- **Task directions**
Copy every entry below exactly as it appears, leaving out the images.

[Data items]
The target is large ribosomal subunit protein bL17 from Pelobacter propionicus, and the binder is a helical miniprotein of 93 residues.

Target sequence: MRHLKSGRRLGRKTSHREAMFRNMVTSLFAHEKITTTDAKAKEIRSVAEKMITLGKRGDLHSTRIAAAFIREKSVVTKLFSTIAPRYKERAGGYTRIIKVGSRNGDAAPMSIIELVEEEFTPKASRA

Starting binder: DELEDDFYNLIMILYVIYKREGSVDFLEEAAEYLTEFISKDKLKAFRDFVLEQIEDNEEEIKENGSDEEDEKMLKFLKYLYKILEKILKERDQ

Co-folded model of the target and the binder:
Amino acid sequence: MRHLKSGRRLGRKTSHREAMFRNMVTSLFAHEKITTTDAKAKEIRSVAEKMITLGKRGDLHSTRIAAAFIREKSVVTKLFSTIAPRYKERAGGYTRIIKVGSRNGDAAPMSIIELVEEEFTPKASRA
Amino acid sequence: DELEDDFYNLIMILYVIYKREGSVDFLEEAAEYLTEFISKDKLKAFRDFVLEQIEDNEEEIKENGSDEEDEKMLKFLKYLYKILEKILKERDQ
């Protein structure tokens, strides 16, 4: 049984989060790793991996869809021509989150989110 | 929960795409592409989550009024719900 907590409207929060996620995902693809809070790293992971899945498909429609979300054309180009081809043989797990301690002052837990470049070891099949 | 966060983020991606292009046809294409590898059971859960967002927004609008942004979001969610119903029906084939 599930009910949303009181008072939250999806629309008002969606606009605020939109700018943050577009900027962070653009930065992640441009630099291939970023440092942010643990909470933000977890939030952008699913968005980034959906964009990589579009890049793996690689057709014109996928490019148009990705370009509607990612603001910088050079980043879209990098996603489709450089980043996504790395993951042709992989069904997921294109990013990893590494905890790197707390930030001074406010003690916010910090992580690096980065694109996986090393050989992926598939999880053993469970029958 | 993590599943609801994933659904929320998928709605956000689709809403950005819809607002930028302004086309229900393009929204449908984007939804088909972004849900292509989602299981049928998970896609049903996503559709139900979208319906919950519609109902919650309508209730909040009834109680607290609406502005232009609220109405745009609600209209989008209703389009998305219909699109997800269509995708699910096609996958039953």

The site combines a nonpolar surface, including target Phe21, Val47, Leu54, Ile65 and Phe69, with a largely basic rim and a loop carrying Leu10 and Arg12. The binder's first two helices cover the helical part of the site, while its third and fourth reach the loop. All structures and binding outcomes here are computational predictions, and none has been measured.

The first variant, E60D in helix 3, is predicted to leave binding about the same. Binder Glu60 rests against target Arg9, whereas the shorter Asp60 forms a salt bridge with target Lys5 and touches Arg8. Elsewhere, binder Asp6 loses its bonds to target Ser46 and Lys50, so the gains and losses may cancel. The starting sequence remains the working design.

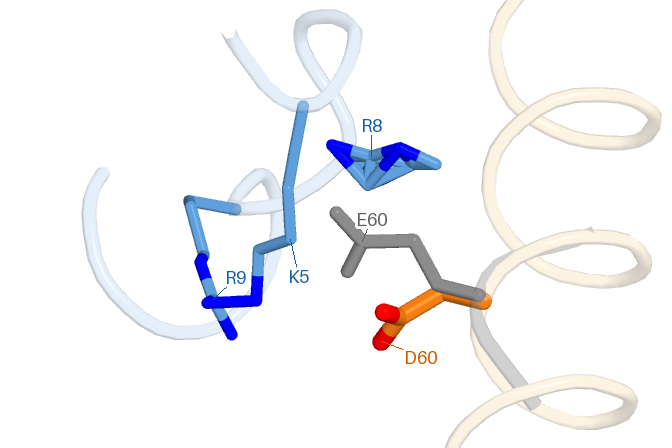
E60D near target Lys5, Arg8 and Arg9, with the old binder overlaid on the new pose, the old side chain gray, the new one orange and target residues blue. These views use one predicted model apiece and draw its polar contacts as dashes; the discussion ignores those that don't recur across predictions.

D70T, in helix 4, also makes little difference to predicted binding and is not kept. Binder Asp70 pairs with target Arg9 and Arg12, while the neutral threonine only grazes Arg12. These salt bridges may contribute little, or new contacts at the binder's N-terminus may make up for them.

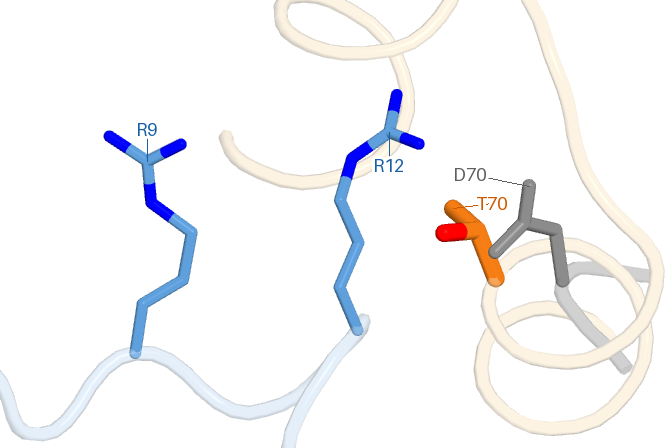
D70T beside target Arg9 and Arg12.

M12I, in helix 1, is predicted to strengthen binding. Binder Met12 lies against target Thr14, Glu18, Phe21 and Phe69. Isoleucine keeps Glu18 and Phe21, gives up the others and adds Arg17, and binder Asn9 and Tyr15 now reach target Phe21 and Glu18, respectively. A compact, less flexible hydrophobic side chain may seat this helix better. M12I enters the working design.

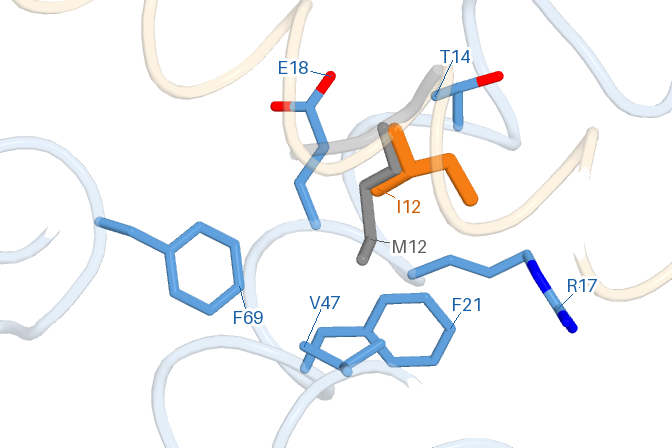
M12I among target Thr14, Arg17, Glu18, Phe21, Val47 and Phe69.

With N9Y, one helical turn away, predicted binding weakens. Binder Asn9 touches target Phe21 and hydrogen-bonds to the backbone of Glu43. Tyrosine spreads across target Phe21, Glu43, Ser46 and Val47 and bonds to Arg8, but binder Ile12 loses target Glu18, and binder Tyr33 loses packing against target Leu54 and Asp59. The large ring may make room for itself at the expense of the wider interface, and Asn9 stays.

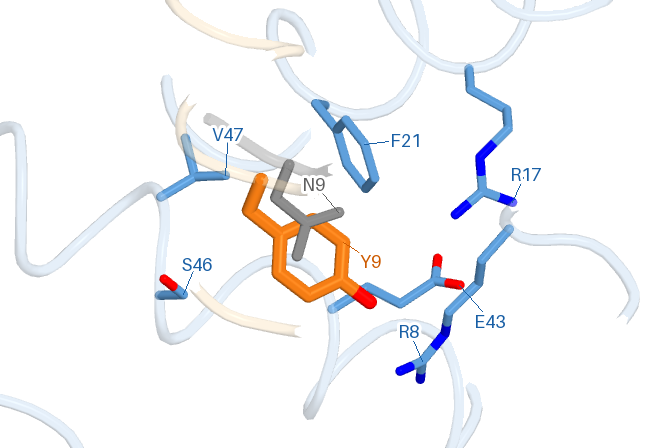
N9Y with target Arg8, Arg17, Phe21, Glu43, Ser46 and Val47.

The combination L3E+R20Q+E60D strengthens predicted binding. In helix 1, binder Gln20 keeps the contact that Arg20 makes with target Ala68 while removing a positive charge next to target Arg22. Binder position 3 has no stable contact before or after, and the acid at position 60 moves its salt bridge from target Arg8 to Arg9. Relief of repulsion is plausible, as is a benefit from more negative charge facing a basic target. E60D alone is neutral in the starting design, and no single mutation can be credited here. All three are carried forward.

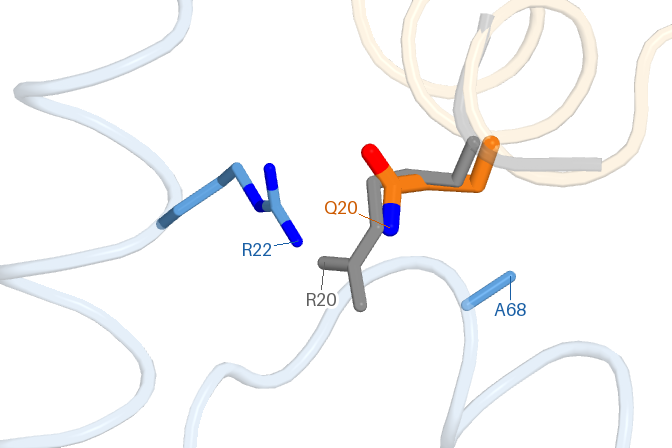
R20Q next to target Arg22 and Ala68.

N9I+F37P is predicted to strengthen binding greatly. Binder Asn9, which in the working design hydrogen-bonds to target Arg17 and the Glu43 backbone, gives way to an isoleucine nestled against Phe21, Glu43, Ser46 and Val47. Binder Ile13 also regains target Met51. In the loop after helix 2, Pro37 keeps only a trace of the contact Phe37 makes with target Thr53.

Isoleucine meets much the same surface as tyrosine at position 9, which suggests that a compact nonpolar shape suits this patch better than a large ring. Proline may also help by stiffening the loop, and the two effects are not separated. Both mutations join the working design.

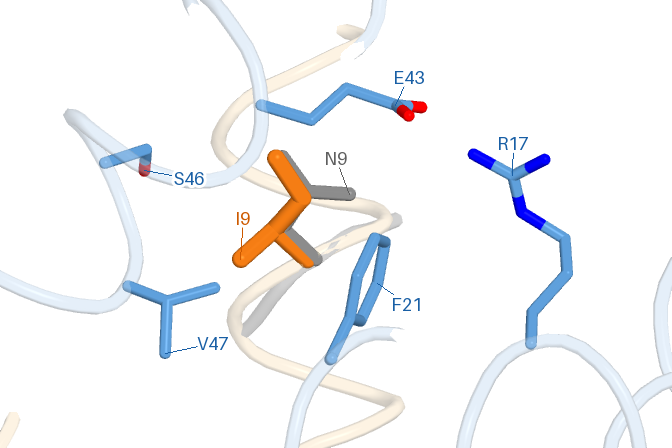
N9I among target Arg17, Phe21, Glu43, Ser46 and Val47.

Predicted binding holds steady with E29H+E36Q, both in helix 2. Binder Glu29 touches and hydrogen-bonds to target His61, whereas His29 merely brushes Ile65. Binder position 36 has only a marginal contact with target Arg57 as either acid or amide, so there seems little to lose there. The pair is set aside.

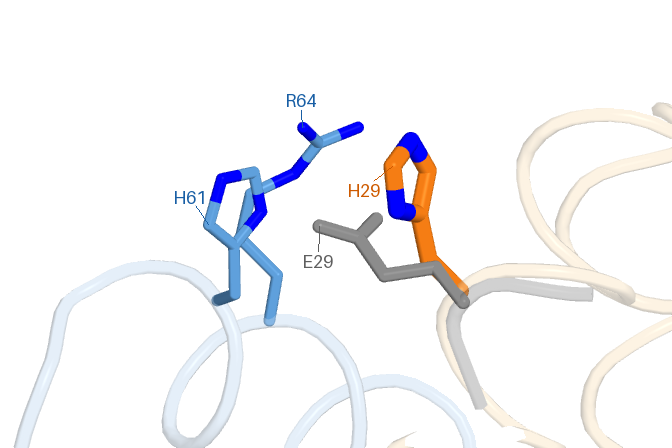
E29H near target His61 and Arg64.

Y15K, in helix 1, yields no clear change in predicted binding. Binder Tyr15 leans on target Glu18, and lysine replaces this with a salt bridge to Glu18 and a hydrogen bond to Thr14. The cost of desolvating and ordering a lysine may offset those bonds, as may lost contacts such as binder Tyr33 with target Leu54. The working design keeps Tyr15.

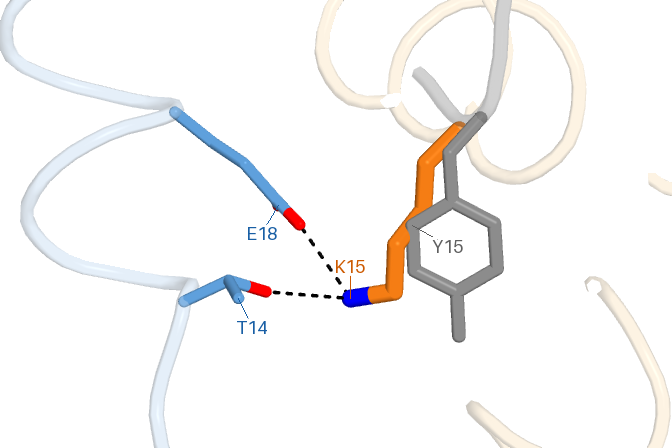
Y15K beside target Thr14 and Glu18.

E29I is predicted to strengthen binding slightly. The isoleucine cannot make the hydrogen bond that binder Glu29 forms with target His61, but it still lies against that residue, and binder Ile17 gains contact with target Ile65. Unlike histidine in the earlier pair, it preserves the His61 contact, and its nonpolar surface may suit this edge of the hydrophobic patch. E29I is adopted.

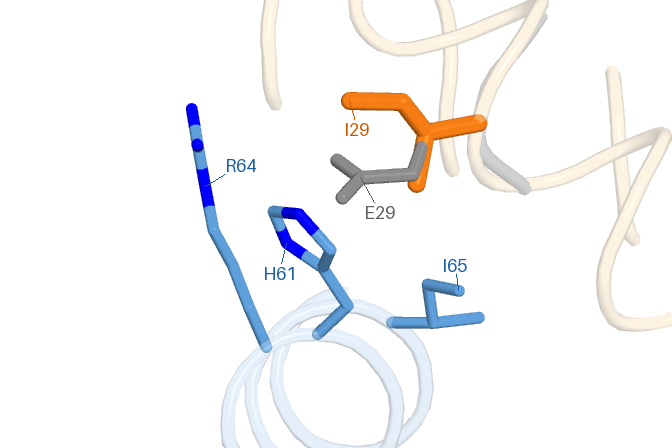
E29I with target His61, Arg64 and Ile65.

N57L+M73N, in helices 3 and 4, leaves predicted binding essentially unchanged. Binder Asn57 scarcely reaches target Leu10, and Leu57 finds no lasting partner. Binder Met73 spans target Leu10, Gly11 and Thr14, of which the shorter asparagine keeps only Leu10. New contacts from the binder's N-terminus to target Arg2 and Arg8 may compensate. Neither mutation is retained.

- **Expected output**
The target is large ribosomal subunit protein bL17 from Pelobacter propionicus, and the binder is a helical miniprotein of 93 residues.

Target sequence: MRHLKSGRRLGRKTSHREAMFRNMVTSLFAHEKITTTDAKAKEIRSVAEKMITLGKRGDLHSTRIAAAFIREKSVVTKLFSTIAPRYKERAGGYTRIIKVGSRNGDAAPMSIIELVEEEFTPKASRA

Starting binder: DELEDDFYNLIMILYVIYKREGSVDFLEEAAEYLTEFISKDKLKAFRDFVLEQIEDNEEEIKENGSDEEDEKMLKFLKYLYKILEKILKERDQ

Co-folded model of the target and the binder:
Amino acid sequence: MRHLKSGRRLGRKTSHREAMFRNMVTSLFAHEKITTTDAKAKEIRSVAEKMITLGKRGDLHSTRIAAAFIREKSVVTKLFSTIAPRYKERAGGYTRIIKVGSRNGDAAPMSIIELVEEEFTPKASRA
Amino acid sequence: DELEDDFYNLIMILYVIYKREGSVDFLEEAAEYLTEFISKDKLKAFRDFVLEQIEDNEEEIKENGSDEEDEKMLKFLKYLYKILEKILKERDQ
């Protein structure tokens, strides 16, 4: 049984989060790793991996869809021509989150989110 | 929960795409592409989550009024719900 907590409207929060996620995902693809809070790293992971899945498909429609979300054309180009081809043989797990301690002052837990470049070891099949 | 966060983020991606292009046809294409590898059971859960967002927004609008942004979001969610119903029906084939 599930009910949303009181008072939250999806629309008002969606606009605020939109700018943050577009900027962070653009930065992640441009630099291939970023440092942010643990909470933000977890939030952008699913968005980034959906964009990589579009890049793996690689057709014109996928490019148009990705370009509607990612603001910088050079980043879209990098996603489709450089980043996504790395993951042709992989069904997921294109990013990893590494905890790197707390930030001074406010003690916010910090992580690096980065694109996986090393050989992926598939999880053993469970029958 | 993590599943609801994933659904929320998928709605956000689709809403950005819809607002930028302004086309229900393009929204449908984007939804088909972004849900292509989602299981049928998970896609049903996503559709139900979208319906919950519609109902919650309508209730909040009834109680607290609406502005232009609220109405745009609600209209989008209703389009998305219909699109997800269509995708699910096609996958039953």

The site combines a nonpolar surface, including target Phe21, Val47, Leu54, Ile65 and Phe69, with a largely basic rim and a loop carrying Leu10 and Arg12. The binder's first two helices cover the helical part of the site, while its third and fourth reach the loop. All structures and binding outcomes here are computational predictions, and none has been measured.

The first variant, E60D in helix 3, is predicted to leave binding about the same. Binder Glu60 rests against target Arg9, whereas the shorter Asp60 forms a salt bridge with target Lys5 and touches Arg8. Elsewhere, binder Asp6 loses its bonds to target Ser46 and Lys50, so the gains and losses may cancel. The starting sequence remains the working design.

E60D near target Lys5, Arg8 and Arg9, with the old binder overlaid on the new pose, the old side chain gray, the new one orange and target residues blue. These views use one predicted model apiece and draw its polar contacts as dashes; the discussion ignores those that don't recur across predictions.

D70T, in helix 4, also makes little difference to predicted binding and is not kept. Binder Asp70 pairs with target Arg9 and Arg12, while the neutral threonine only grazes Arg12. These salt bridges may contribute little, or new contacts at the binder's N-terminus may make up for them.

D70T beside target Arg9 and Arg12.

M12I, in helix 1, is predicted to strengthen binding. Binder Met12 lies against target Thr14, Glu18, Phe21 and Phe69. Isoleucine keeps Glu18 and Phe21, gives up the others and adds Arg17, and binder Asn9 and Tyr15 now reach target Phe21 and Glu18, respectively. A compact, less flexible hydrophobic side chain may seat this helix better. M12I enters the working design.

M12I among target Thr14, Arg17, Glu18, Phe21, Val47 and Phe69.

With N9Y, one helical turn away, predicted binding weakens. Binder Asn9 touches target Phe21 and hydrogen-bonds to the backbone of Glu43. Tyrosine spreads across target Phe21, Glu43, Ser46 and Val47 and bonds to Arg8, but binder Ile12 loses target Glu18, and binder Tyr33 loses packing against target Leu54 and Asp59. The large ring may make room for itself at the expense of the wider interface, and Asn9 stays.

N9Y with target Arg8, Arg17, Phe21, Glu43, Ser46 and Val47.

The combination L3E+R20Q+E60D strengthens predicted binding. In helix 1, binder Gln20 keeps the contact that Arg20 makes with target Ala68 while removing a positive charge next to target Arg22. Binder position 3 has no stable contact before or after, and the acid at position 60 moves its salt bridge from target Arg8 to Arg9. Relief of repulsion is plausible, as is a benefit from more negative charge facing a basic target. E60D alone is neutral in the starting design, and no single mutation can be credited here. All three are carried forward.

R20Q next to target Arg22 and Ala68.

N9I+F37P is predicted to strengthen binding greatly. Binder Asn9, which in the working design hydrogen-bonds to target Arg17 and the Glu43 backbone, gives way to an isoleucine nestled against Phe21, Glu43, Ser46 and Val47. Binder Ile13 also regains target Met51. In the loop after helix 2, Pro37 keeps only a trace of the contact Phe37 makes with target Thr53.

Isoleucine meets much the same surface as tyrosine at position 9, which suggests that a compact nonpolar shape suits this patch better than a large ring. Proline may also help by stiffening the loop, and the two effects are not separated. Both mutations join the working design.

N9I among target Arg17, Phe21, Glu43, Ser46 and Val47.

Predicted binding holds steady with E29H+E36Q, both in helix 2. Binder Glu29 touches and hydrogen-bonds to target His61, whereas His29 merely brushes Ile65. Binder position 36 has only a marginal contact with target Arg57 as either acid or amide, so there seems little to lose there. The pair is set aside.

E29H near target His61 and Arg64.

Y15K, in helix 1, yields no clear change in predicted binding. Binder Tyr15 leans on target Glu18, and lysine replaces this with a salt bridge to Glu18 and a hydrogen bond to Thr14. The cost of desolvating and ordering a lysine may offset those bonds, as may lost contacts such as binder Tyr33 with target Leu54. The working design keeps Tyr15.

Y15K beside target Thr14 and Glu18.

E29I is predicted to strengthen binding slightly. The isoleucine cannot make the hydrogen bond that binder Glu29 forms with target His61, but it still lies against that residue, and binder Ile17 gains contact with target Ile65. Unlike histidine in the earlier pair, it preserves the His61 contact, and its nonpolar surface may suit this edge of the hydrophobic patch. E29I is adopted.

E29I with target His61, Arg64 and Ile65.

N57L+M73N, in helices 3 and 4, leaves predicted binding essentially unchanged. Binder Asn57 scarcely reaches target Leu10, and Leu57 finds no lasting partner. Binder Met73 spans target Leu10, Gly11 and Thr14, of which the shorter asparagine keeps only Leu10. New contacts from the binder's N-terminus to target Arg2 and Arg8 may compensate. Neither mutation is retained.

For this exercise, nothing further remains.